Entries taken from a collection:
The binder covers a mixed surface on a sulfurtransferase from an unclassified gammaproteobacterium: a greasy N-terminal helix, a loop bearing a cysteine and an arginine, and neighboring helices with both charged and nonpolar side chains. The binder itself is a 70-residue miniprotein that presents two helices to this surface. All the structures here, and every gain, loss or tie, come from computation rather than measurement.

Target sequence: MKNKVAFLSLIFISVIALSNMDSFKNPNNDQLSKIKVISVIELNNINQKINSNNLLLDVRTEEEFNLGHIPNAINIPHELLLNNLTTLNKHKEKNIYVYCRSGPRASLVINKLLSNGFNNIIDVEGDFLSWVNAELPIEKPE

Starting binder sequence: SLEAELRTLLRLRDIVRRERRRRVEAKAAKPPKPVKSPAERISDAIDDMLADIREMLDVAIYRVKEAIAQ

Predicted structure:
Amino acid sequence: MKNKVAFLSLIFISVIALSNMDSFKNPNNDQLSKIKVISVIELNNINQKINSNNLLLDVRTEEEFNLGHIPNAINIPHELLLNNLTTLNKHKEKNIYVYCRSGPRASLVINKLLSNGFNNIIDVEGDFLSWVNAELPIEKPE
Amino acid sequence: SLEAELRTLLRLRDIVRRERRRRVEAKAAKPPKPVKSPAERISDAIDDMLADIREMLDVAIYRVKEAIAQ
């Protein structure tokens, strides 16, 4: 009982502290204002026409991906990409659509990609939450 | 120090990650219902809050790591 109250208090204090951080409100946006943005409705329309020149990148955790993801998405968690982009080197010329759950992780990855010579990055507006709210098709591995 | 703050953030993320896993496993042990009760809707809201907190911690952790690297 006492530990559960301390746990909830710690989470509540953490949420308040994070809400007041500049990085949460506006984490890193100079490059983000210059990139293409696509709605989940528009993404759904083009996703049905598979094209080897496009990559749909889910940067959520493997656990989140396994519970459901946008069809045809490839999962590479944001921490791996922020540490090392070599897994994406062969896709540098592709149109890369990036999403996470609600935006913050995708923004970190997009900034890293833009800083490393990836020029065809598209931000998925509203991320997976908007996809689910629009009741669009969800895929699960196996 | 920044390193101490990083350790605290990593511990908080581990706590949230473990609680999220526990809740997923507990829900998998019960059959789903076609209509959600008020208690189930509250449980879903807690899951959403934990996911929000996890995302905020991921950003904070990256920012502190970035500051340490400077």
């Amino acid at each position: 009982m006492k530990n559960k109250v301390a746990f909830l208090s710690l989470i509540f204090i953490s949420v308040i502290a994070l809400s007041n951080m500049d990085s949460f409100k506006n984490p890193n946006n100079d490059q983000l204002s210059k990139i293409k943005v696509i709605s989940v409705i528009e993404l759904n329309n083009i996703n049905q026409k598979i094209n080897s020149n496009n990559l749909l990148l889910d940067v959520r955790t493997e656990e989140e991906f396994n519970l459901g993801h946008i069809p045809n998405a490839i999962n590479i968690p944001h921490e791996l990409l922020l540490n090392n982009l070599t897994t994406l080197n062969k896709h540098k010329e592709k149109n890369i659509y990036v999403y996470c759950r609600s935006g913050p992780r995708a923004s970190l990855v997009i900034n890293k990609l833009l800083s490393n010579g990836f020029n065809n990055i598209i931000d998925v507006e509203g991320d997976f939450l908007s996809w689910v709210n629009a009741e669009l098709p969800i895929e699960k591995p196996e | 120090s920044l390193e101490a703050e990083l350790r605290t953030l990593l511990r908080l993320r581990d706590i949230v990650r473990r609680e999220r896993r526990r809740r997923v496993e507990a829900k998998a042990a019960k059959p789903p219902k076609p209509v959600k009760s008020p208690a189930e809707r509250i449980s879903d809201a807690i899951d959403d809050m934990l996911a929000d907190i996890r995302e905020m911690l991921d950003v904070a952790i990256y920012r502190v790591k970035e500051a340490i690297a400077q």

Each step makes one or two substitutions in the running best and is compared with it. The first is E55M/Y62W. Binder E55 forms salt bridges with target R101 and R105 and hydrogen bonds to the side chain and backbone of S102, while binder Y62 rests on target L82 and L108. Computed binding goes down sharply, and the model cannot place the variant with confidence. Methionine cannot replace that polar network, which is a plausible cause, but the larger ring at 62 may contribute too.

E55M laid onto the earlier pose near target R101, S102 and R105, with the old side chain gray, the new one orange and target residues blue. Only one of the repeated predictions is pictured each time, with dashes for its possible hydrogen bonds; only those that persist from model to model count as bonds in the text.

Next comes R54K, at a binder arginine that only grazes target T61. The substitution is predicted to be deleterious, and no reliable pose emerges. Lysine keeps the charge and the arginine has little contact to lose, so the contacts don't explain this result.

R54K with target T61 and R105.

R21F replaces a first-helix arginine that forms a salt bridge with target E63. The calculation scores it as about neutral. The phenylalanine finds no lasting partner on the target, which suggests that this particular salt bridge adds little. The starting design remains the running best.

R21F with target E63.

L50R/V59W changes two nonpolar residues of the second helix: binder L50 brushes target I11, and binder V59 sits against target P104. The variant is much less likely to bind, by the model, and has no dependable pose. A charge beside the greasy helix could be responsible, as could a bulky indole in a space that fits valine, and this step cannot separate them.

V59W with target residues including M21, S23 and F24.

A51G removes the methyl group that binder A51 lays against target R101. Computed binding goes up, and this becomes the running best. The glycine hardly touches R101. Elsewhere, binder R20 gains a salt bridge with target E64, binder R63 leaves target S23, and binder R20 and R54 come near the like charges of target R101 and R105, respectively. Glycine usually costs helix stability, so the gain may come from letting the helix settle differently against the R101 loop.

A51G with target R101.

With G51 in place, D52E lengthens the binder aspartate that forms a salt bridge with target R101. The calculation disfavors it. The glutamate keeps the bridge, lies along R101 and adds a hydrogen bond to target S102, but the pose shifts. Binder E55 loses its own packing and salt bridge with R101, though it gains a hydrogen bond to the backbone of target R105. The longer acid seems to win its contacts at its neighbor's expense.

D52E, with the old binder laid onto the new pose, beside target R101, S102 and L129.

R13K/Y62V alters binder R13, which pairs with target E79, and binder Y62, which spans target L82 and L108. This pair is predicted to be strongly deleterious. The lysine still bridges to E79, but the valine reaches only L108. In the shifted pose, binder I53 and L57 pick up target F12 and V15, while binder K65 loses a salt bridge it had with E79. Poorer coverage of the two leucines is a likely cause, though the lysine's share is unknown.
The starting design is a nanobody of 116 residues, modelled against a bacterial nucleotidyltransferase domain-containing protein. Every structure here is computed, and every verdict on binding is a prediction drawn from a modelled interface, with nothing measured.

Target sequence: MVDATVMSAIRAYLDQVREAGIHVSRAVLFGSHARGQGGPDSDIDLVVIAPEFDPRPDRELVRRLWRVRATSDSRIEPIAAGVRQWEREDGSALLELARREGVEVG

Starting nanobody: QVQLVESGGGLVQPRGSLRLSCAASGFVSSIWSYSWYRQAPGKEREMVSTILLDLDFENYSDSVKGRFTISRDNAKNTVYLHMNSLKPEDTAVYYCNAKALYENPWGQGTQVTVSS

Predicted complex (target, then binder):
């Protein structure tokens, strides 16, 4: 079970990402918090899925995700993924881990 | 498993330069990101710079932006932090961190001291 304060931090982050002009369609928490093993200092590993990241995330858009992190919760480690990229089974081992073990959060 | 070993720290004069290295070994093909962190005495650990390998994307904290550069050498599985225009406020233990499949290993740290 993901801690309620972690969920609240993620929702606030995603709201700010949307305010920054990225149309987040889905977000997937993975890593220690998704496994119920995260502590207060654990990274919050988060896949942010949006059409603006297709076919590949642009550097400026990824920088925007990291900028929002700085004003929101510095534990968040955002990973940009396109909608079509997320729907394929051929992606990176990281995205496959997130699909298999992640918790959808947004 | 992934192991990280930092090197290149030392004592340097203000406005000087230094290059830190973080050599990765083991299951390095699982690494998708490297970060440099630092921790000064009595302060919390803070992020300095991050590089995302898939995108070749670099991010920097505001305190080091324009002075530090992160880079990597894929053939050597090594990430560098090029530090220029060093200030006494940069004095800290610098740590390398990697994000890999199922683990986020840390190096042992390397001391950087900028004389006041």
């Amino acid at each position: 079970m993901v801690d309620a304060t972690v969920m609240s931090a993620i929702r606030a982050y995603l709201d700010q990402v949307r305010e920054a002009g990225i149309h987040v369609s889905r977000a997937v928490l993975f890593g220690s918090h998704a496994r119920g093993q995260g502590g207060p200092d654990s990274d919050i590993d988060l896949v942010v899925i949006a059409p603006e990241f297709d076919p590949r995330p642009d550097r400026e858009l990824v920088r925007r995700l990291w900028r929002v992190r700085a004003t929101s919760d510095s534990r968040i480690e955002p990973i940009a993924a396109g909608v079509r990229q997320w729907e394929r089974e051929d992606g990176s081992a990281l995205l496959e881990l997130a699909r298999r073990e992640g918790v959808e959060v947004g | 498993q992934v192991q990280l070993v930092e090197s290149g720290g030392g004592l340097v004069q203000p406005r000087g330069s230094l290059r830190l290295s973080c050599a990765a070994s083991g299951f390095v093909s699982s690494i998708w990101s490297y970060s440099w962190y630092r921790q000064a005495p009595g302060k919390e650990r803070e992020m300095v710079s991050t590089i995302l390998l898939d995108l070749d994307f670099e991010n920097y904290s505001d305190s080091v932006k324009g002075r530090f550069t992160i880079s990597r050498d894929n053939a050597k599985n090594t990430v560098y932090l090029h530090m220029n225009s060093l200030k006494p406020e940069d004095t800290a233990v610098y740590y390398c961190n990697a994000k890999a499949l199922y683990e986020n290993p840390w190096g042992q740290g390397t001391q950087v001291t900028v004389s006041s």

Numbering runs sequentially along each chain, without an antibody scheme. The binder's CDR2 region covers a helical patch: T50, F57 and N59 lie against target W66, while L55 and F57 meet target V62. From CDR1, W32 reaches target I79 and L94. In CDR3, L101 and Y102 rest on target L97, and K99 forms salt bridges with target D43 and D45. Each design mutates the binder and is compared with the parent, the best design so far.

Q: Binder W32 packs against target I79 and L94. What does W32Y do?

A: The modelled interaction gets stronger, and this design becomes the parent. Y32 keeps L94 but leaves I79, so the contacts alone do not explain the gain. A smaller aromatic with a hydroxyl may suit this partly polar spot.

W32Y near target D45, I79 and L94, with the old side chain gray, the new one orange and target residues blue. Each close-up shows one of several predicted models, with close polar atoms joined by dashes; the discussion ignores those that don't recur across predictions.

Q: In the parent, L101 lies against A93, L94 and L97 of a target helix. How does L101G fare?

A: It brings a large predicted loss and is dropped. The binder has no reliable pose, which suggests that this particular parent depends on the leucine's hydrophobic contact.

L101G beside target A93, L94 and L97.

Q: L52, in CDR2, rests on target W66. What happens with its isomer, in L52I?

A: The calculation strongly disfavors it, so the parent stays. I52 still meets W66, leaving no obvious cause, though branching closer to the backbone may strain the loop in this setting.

*About this exercise:*
Could you return the lines in the entries above that contain "onto"?

*Expected output:*
E55M laid onto the earlier pose near target R101, S102 and R105, with the old side chain gray, the new one orange and target residues blue. Only one of the repeated predictions is pictured each time, with dashes for its possible hydrogen bonds; only those that persist from model to model count as bonds in the text.
D52E, with the old binder laid onto the new pose, beside target R101, S102 and L129.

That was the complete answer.